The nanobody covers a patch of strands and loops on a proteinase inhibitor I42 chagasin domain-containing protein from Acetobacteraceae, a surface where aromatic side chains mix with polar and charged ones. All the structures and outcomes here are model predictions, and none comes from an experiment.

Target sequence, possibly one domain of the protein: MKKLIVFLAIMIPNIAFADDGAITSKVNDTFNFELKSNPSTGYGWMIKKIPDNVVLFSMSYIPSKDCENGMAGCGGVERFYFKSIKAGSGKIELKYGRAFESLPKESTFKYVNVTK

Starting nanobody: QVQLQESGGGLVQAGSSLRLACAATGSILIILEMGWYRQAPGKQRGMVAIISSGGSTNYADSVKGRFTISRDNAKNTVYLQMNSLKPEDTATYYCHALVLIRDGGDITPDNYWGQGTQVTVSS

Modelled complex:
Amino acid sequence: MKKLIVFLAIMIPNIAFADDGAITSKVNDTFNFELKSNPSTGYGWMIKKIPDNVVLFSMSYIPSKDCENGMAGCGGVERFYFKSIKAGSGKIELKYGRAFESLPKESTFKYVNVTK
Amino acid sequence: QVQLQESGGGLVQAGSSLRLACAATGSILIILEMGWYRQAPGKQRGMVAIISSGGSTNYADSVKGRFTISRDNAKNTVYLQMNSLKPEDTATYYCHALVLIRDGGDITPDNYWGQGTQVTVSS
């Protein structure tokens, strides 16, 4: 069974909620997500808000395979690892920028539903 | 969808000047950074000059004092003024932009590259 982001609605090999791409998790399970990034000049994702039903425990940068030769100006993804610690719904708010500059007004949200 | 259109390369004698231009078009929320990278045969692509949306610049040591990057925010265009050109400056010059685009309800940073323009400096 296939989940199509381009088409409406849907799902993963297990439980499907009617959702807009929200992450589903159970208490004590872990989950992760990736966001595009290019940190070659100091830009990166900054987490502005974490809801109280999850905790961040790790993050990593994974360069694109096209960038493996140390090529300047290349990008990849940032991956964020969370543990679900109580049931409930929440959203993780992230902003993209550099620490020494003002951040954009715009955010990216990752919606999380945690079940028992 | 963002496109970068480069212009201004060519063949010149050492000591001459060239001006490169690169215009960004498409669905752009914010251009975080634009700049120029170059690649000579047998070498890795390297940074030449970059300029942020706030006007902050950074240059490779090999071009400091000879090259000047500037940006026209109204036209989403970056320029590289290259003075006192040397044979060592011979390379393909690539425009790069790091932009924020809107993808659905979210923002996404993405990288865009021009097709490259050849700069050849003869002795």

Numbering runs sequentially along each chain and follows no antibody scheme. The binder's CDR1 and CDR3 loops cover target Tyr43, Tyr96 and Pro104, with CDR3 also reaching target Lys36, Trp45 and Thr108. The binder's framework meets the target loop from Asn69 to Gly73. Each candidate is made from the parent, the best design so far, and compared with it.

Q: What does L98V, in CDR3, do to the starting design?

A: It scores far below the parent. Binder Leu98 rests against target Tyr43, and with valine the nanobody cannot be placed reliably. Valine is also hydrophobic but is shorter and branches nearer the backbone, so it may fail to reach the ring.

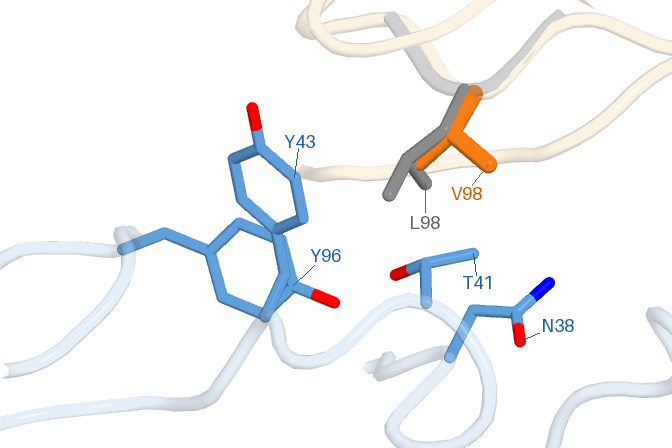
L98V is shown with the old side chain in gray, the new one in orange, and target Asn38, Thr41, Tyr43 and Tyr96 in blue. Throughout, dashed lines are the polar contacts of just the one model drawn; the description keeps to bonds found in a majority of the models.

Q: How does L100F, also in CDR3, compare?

Description of the task: Please work out how many lines in the records hold the string "also", and give only the number.

Result: 3